For people who haven't been effected by grief, dealing with the pain, isolation, embarassment, regret, and devastation of a loss can be unfathomable.
I've been in situations where I found others' actions and words, especially in the workplace, to be almost cavalier about someone's experience of loss.
Think about this... case manager coming into work and hasn't had her morning coffee and is rushing to an 8 am meeting... Someone rushes by and says, "Hey, David died last night. . . took a turn for the worst and was dead before dawn. Oh, and Sue brought doughnuts in... their at Anita's desk."
This case manager had worked with David for 9 months, having weekly visits where, as he became sicker and sicker, opened his life and heart to her. She's supported him through doctor's visits, fighting insurance companies, and often sat down for a cup of coffee while coloring with his kids. She was present and engaged, wanting to know about David and his family's experiences. She was there during crying days and celebrating days.
Now, this case manager hasn't had time to put down her brief case and stands silently, not realizing that the coffee was scalding her hand. She's shocked awake and numbed at the same time.
When a death occurs in the workplace, the "facts" spread like wildfire in the undercurrents of office life, weaving in and out of cubicles. If their lucky, someone sends out a memo as soon as possible to get everyone on the same page or holds a meeting, giving space for people to react and be supported.
But sometimes management begrudgingly takes on the responsibility of informing everyone before speaking to the bereaved person.
In an ill-worded statement, everyone was told that "Ben's wife went in to premature labor and after hours, she miscarried." The news of the "blessed event", the upcoming anticipated birth, had already been publicized in a memo.
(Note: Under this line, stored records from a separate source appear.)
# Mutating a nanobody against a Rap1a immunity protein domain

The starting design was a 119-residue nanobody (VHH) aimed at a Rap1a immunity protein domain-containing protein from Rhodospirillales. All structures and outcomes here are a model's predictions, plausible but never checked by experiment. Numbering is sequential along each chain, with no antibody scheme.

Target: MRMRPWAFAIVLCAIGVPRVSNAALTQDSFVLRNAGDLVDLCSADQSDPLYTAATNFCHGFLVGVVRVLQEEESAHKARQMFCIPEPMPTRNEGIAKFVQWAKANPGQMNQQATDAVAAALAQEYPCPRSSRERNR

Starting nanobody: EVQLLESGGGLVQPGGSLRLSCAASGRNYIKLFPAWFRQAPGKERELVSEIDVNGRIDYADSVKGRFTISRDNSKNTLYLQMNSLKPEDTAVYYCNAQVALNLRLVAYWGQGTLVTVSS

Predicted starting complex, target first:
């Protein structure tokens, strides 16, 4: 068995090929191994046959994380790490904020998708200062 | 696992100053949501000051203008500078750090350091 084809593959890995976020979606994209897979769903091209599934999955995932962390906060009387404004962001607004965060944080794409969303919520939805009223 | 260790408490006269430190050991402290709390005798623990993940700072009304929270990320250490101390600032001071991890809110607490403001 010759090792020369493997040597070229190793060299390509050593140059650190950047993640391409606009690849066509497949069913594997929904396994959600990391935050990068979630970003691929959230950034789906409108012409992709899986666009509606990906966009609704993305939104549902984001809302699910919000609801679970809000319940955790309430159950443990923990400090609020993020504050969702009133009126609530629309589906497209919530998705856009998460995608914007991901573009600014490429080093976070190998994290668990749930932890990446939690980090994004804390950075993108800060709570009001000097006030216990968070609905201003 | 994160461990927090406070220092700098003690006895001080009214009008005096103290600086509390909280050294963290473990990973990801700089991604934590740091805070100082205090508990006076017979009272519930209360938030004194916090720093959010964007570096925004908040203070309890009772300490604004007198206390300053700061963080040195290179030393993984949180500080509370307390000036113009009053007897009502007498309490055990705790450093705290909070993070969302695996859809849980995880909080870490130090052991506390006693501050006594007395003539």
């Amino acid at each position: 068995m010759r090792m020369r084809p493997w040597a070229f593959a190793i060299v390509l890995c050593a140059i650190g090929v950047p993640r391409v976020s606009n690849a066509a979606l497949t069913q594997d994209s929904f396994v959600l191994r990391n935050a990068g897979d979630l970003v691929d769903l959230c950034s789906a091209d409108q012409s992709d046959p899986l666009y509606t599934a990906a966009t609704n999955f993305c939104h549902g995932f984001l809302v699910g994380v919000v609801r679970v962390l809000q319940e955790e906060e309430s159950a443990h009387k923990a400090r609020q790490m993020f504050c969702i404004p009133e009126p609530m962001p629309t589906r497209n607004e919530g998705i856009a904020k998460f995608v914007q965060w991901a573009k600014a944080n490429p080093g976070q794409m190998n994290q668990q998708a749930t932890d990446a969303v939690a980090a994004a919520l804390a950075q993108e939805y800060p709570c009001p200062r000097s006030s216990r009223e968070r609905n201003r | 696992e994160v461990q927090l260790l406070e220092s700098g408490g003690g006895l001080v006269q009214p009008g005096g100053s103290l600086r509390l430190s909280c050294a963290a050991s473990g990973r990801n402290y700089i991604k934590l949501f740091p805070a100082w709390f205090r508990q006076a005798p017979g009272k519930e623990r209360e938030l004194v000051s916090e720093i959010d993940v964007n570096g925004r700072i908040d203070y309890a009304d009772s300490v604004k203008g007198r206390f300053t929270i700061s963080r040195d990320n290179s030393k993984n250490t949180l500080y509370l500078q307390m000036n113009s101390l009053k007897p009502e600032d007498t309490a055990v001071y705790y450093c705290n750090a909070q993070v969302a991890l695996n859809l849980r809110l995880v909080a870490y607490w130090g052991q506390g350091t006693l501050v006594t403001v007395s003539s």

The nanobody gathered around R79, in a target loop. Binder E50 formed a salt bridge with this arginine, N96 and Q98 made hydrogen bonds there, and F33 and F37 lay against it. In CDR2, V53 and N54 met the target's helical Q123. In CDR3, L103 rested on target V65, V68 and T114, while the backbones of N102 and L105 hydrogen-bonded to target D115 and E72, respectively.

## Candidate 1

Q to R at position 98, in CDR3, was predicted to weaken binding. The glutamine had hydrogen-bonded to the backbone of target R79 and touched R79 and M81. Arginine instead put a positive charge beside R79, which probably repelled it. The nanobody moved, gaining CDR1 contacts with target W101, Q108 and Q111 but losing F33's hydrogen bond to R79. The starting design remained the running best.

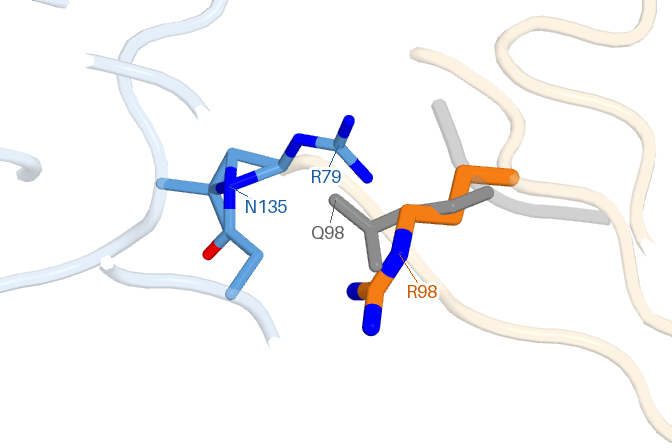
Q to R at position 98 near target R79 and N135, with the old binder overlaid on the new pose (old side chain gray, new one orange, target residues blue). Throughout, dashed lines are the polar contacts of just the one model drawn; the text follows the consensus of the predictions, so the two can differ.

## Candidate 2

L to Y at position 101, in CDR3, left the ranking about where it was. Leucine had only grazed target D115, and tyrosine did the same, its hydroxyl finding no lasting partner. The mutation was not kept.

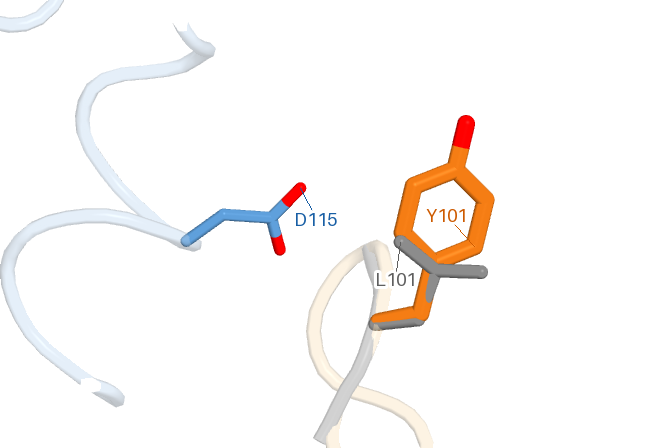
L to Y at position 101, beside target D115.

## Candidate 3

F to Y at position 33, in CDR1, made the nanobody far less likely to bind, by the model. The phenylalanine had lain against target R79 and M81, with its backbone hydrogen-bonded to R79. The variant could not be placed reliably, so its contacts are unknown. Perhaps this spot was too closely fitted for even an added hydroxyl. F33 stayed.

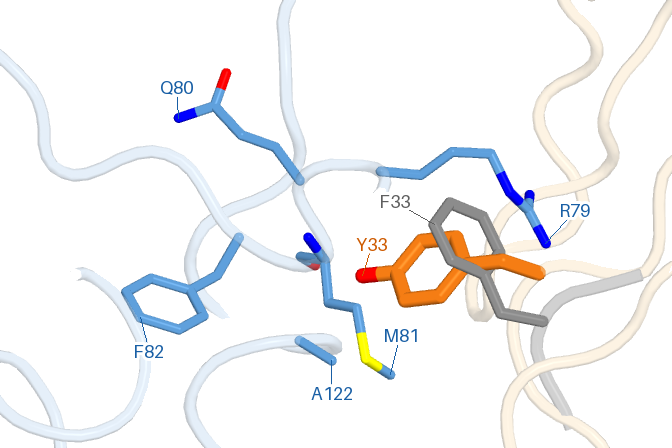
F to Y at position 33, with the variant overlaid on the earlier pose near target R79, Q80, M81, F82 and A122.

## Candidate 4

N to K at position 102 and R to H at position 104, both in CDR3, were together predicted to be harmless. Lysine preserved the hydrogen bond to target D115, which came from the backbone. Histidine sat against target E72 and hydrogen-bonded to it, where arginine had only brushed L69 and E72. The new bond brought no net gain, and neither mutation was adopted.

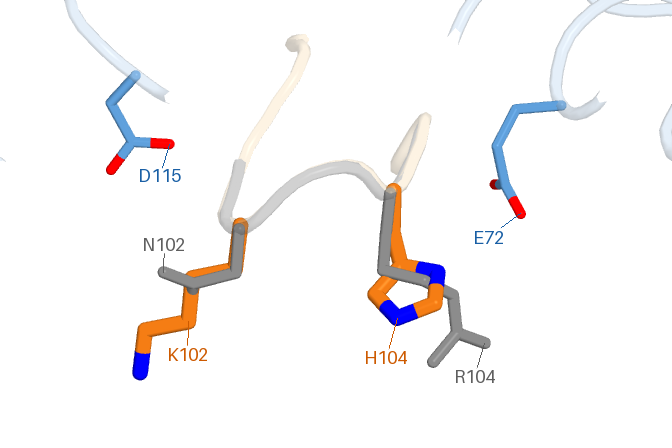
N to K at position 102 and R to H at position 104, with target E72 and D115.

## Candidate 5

Another memo is sent out not too long after and it reads, "We are excited to hear that Ben and his wife Georgia are expecting their first child. The baby is due in about 6 months." To Ben and his wife, that first pregnancy was their first child; it was their unborn child.
The new baby is now considered high-risk. Stories fly around. Someone uncomfortably explains in a board report why Ben has been away from work for so long. It emphasized is that a second funeral had taken place four days ago, almost 14 months from the date the first baby was due, and it is unclear why Ben isn't back to work, placing undue burden on the rest of staff.
Sounds like fiction to some of you, I'm sure. Who could be so blaze about a client's death or an employees loss? It's harder to grasp that these events have occurred in two different organizations whose missions are to care compassionately for people at the end of life.
It seems rather mindless that staff can be compassionate to clients, deliver bad news professionally to families but not to or about a colleague. It seems ridiculous to think that an employee's loss can be trivialized or that an employee might actually care and be effected by the loss of a client.
We can easily take for granted that it's understood that someone might want to ask an employee what needs the family has after a loss or ask if an employee can take time away from a staffing to allow the reality of her client's death to sink in. We can exclaim to be the experts in the field and yet somehow that "expertise" gets lost when it is one of our own.
Can we truly help churches, businesses, and other medical professionals understand how to support bereft people when we can't support the person we park next to every day?
It might be worth a look to see if training needs to start where we live 8 hours a day before we go out and sell what we can't buy.